Problem description - Quote exactly the lines running from the line with "## Light-chain CDR1" to the end of the entries, including both, and nothing else.

===== Dataset records =====

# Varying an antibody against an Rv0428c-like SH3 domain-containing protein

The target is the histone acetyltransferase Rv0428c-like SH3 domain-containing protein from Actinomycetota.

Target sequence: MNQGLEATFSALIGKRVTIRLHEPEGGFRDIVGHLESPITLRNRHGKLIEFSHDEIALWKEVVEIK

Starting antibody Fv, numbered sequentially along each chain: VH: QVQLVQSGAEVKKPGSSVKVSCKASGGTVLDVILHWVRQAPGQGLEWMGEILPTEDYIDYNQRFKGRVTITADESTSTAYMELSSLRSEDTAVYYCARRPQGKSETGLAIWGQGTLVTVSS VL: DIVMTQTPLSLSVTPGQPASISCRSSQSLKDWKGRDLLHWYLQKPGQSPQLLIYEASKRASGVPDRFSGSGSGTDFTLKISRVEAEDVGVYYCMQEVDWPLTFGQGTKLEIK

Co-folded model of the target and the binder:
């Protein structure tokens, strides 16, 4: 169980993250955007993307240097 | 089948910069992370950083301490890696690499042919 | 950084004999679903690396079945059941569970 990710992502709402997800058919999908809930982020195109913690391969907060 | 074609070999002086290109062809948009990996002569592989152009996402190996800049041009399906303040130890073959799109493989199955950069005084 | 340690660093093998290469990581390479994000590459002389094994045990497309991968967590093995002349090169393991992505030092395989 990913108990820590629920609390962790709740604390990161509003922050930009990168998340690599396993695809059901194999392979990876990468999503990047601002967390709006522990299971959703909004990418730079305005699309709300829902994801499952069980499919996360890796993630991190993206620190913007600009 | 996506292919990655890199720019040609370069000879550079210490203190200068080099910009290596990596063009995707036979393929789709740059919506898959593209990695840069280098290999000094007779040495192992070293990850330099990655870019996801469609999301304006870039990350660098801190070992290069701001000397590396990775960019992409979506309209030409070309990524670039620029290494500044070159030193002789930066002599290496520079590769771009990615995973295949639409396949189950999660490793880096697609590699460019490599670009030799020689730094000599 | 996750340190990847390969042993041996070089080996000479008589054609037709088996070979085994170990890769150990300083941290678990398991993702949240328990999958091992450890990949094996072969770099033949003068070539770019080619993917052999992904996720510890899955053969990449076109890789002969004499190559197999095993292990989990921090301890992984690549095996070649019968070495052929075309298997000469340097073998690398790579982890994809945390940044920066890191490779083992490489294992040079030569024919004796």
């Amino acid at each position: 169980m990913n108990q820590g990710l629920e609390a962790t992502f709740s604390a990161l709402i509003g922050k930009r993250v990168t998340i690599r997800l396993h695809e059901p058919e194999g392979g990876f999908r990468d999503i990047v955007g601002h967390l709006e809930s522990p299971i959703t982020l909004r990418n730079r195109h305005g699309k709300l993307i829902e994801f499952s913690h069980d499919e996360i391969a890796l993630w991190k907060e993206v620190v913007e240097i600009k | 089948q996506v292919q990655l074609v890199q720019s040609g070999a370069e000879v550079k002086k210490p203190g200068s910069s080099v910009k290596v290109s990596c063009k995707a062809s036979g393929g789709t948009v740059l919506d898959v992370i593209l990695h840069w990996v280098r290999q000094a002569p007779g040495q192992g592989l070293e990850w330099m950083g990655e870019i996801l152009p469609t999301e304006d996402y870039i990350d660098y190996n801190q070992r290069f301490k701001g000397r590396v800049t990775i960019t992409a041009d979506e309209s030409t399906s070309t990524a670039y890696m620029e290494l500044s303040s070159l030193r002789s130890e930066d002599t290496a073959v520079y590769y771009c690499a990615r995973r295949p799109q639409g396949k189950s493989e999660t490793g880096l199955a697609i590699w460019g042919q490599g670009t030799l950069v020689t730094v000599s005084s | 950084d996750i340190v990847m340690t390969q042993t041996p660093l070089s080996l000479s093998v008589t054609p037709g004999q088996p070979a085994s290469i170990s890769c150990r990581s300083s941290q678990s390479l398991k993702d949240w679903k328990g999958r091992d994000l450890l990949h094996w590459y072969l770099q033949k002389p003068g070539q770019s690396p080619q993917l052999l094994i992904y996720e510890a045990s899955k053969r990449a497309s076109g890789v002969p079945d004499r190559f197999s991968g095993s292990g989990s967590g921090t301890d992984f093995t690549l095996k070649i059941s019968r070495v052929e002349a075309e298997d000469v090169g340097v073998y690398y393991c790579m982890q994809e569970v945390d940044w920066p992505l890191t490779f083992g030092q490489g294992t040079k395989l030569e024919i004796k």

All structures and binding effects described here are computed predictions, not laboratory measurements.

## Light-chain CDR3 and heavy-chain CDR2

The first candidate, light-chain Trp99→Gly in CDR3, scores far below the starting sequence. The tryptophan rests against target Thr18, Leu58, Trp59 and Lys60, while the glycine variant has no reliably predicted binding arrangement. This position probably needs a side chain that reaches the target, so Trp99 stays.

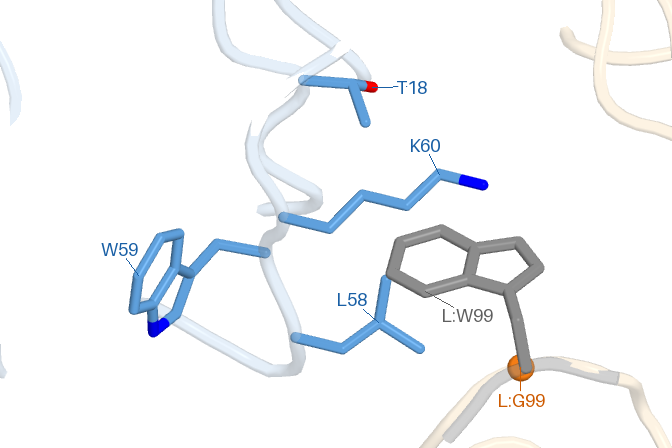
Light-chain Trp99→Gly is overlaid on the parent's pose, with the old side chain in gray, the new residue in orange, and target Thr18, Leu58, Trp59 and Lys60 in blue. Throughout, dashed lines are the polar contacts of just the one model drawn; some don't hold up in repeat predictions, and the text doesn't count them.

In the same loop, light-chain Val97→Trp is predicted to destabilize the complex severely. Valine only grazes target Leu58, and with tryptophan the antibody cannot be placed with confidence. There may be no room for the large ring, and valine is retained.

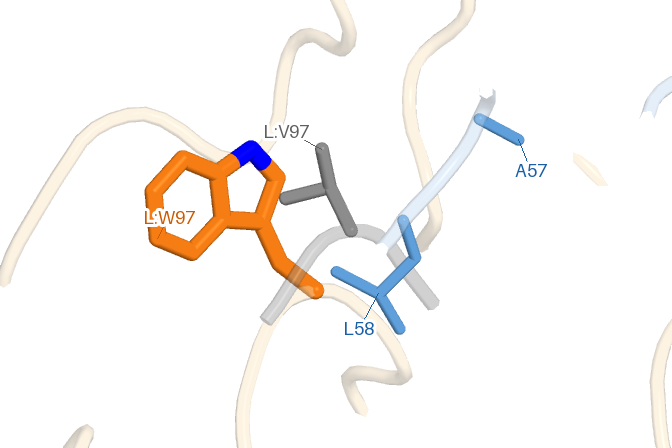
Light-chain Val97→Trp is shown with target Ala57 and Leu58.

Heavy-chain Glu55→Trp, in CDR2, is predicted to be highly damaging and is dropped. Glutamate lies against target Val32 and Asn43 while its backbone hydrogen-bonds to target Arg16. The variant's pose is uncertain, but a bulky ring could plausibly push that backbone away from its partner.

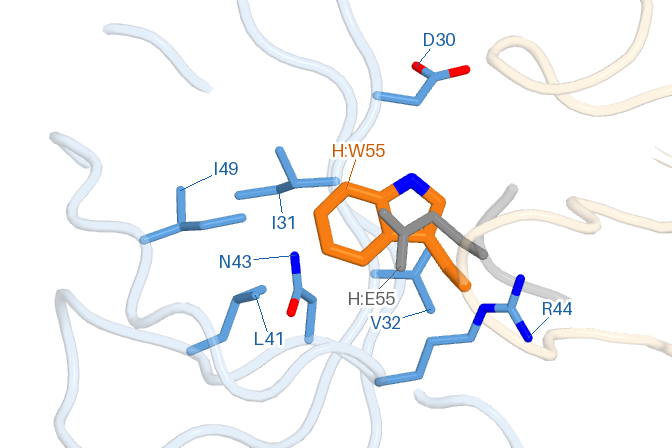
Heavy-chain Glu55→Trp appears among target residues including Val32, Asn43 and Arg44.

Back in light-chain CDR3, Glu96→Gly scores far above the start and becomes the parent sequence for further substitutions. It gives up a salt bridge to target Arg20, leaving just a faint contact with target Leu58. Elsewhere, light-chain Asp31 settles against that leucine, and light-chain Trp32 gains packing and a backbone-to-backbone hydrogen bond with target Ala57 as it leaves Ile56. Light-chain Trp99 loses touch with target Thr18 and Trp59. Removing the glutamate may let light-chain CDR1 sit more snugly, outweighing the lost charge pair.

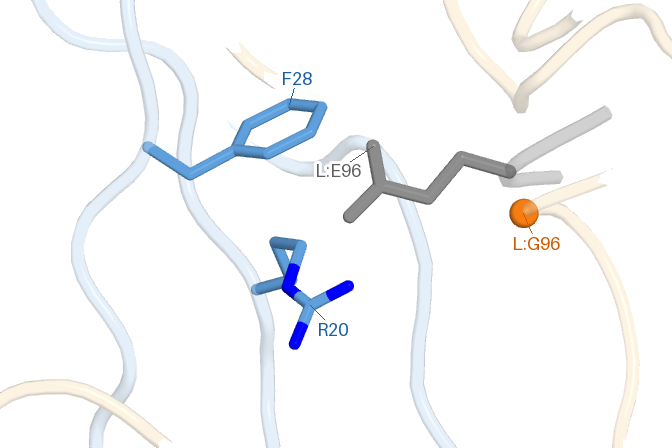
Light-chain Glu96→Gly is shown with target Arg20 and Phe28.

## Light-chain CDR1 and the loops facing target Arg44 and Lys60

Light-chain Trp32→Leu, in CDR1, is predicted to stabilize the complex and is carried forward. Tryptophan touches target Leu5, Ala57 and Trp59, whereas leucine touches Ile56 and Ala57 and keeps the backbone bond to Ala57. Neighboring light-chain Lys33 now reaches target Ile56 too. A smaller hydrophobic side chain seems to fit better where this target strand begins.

=====

Completed task -
## Light-chain CDR1 and the loops facing target Arg44 and Lys60

Light-chain Trp32→Leu, in CDR1, is predicted to stabilize the complex and is carried forward. Tryptophan touches target Leu5, Ala57 and Trp59, whereas leucine touches Ile56 and Ala57 and keeps the backbone bond to Ala57. Neighboring light-chain Lys33 now reaches target Ile56 too. A smaller hydrophobic side chain seems to fit better where this target strand begins.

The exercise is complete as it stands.